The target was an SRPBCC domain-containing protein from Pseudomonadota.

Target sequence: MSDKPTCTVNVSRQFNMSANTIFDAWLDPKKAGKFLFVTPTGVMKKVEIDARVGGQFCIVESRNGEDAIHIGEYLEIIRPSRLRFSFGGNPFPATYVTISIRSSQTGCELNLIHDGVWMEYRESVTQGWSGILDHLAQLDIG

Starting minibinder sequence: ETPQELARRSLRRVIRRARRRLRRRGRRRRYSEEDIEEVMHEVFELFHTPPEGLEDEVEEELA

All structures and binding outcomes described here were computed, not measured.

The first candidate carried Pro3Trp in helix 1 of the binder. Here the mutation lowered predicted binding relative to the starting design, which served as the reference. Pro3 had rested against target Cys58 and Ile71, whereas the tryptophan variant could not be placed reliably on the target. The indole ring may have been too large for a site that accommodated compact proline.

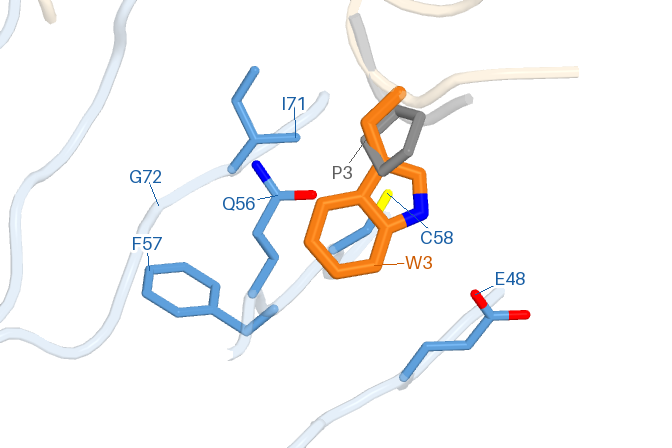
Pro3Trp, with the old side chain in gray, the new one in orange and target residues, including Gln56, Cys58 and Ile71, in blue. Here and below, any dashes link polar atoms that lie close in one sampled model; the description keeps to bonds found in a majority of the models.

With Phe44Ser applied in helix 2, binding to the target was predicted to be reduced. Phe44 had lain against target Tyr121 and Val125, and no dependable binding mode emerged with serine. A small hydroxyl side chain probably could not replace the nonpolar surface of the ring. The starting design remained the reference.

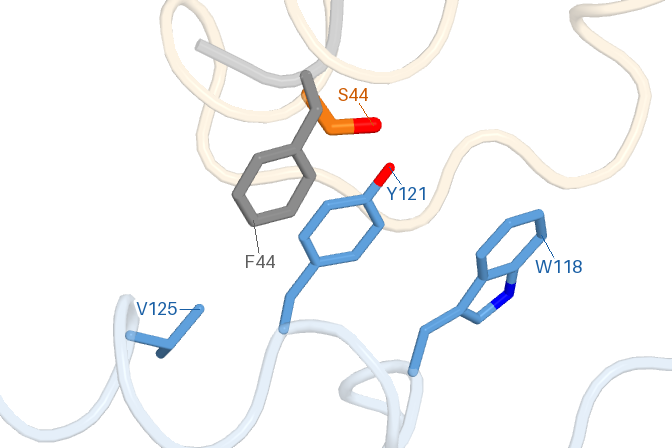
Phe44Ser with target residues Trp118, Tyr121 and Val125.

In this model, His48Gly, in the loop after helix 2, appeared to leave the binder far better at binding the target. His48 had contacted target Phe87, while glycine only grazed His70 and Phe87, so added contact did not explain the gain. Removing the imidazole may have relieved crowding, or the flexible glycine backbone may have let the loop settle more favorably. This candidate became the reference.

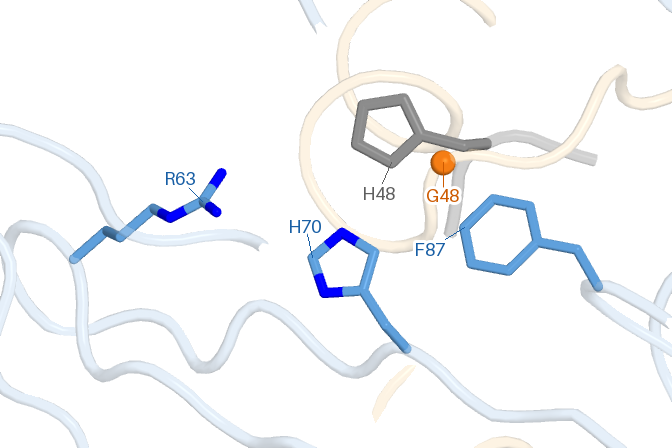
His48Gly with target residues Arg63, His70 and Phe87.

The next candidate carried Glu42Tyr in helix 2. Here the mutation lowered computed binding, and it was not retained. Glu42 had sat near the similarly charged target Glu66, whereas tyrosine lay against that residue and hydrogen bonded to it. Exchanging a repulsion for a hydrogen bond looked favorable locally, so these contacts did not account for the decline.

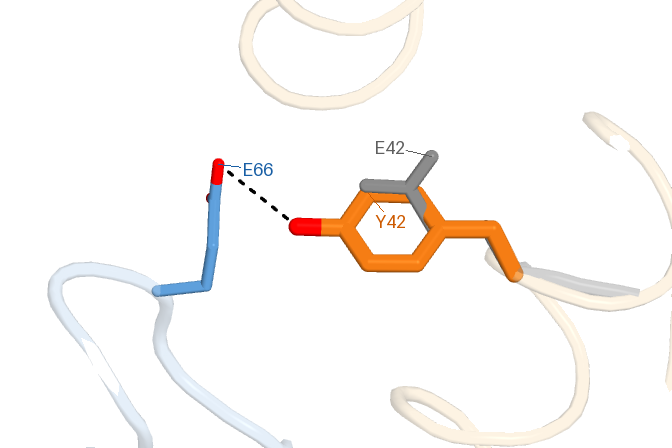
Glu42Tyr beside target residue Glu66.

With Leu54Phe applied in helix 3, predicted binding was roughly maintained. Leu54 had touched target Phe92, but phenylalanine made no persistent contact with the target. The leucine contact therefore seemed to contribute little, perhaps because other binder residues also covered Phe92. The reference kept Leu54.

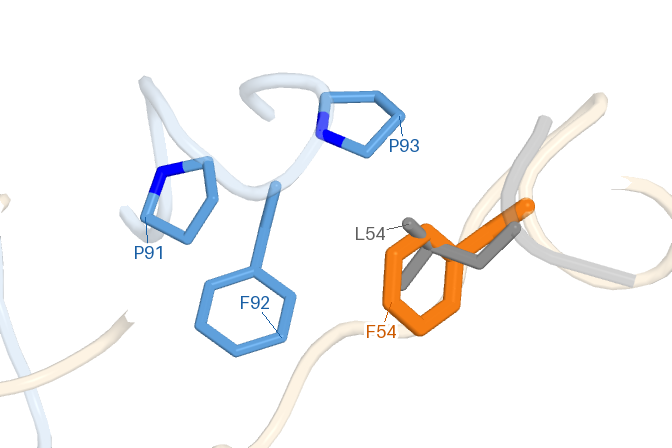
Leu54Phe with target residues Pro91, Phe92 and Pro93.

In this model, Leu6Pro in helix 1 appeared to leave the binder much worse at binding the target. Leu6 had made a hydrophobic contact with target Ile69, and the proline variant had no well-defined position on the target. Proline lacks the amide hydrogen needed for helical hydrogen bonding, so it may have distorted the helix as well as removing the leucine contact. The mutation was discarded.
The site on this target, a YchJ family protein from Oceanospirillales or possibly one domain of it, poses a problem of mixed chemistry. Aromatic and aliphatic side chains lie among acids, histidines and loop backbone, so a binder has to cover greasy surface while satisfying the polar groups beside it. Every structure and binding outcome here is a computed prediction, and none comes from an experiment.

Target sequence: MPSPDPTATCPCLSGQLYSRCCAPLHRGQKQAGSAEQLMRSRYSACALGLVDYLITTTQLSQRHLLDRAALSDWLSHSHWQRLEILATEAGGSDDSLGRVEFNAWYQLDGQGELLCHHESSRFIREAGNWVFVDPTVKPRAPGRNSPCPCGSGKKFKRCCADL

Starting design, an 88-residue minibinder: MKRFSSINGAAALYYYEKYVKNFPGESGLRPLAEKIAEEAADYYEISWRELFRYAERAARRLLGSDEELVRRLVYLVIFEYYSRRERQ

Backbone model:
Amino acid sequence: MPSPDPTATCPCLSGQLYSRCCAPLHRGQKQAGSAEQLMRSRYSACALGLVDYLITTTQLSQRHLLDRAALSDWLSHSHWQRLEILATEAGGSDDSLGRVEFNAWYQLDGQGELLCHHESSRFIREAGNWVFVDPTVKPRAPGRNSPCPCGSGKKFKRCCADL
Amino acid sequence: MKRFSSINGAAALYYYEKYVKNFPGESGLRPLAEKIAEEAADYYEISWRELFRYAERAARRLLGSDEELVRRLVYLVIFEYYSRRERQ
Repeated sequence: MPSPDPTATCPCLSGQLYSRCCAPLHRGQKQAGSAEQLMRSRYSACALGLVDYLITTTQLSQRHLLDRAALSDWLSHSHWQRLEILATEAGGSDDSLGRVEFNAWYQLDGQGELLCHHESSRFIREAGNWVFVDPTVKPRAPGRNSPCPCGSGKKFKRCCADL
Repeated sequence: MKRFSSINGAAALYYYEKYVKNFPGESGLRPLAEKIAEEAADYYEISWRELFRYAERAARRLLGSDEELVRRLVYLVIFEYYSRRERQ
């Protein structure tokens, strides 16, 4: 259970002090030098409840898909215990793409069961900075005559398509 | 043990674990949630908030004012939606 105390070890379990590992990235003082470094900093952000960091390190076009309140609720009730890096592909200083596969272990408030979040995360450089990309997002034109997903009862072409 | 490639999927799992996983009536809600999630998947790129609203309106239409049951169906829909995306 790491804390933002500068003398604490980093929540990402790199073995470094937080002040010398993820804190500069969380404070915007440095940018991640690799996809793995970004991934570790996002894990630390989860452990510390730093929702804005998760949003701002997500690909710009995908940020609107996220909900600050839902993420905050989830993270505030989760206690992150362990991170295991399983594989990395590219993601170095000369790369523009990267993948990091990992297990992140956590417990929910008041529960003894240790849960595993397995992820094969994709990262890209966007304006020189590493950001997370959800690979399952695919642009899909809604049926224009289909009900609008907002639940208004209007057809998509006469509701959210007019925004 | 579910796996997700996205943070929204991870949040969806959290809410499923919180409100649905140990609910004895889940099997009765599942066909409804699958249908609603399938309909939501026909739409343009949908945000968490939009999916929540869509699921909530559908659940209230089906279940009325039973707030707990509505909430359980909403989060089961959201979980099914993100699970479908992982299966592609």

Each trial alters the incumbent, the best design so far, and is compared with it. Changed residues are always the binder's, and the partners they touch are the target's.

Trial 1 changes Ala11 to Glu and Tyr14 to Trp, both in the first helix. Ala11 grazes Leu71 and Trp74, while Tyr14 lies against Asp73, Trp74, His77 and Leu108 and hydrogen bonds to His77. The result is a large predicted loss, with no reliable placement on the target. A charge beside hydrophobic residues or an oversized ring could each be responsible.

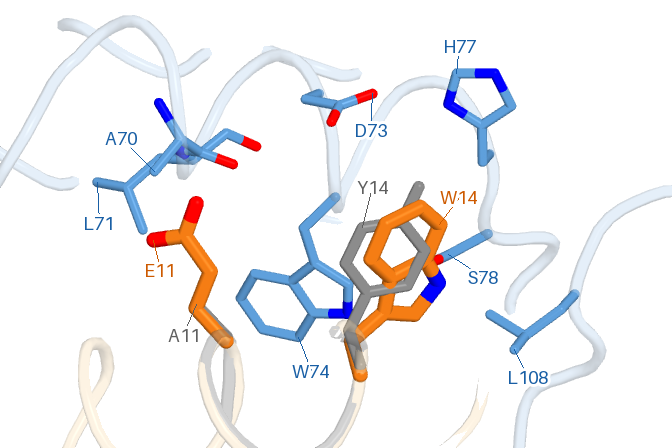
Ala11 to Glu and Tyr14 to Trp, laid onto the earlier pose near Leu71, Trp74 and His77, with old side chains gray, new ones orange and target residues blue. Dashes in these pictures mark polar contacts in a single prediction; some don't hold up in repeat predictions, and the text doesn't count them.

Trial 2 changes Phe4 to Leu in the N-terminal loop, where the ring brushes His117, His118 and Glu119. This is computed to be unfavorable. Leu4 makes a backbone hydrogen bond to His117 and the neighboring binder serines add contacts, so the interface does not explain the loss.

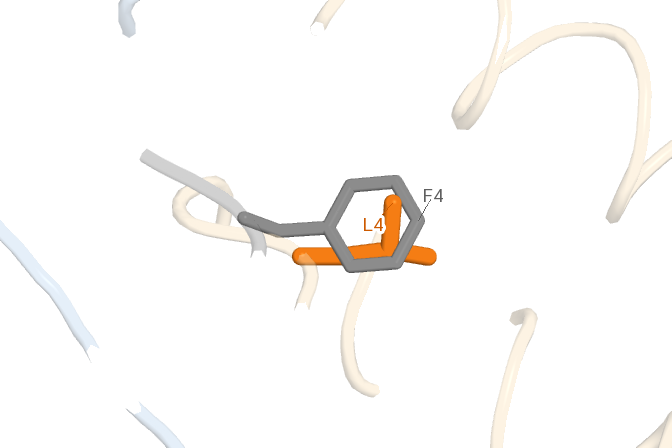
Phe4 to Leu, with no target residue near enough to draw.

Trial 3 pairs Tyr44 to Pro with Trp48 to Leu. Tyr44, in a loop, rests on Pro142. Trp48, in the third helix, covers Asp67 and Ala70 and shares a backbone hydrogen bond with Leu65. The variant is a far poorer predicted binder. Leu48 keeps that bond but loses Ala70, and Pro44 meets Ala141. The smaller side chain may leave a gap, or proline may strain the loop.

WHAT YOU NEED TO DO: The answer must be the part of the records that opens with the line containing "All structures and" and closes with the line containing "Phe44Ser with target", reproduced exactly, with no pictures.

TASK OUTPUT:
All structures and binding outcomes described here were computed, not measured.

The first candidate carried Pro3Trp in helix 1 of the binder. Here the mutation lowered predicted binding relative to the starting design, which served as the reference. Pro3 had rested against target Cys58 and Ile71, whereas the tryptophan variant could not be placed reliably on the target. The indole ring may have been too large for a site that accommodated compact proline.

Pro3Trp, with the old side chain in gray, the new one in orange and target residues, including Gln56, Cys58 and Ile71, in blue. Here and below, any dashes link polar atoms that lie close in one sampled model; the description keeps to bonds found in a majority of the models.

With Phe44Ser applied in helix 2, binding to the target was predicted to be reduced. Phe44 had lain against target Tyr121 and Val125, and no dependable binding mode emerged with serine. A small hydroxyl side chain probably could not replace the nonpolar surface of the ring. The starting design remained the reference.

Phe44Ser with target residues Trp118, Tyr121 and Val125.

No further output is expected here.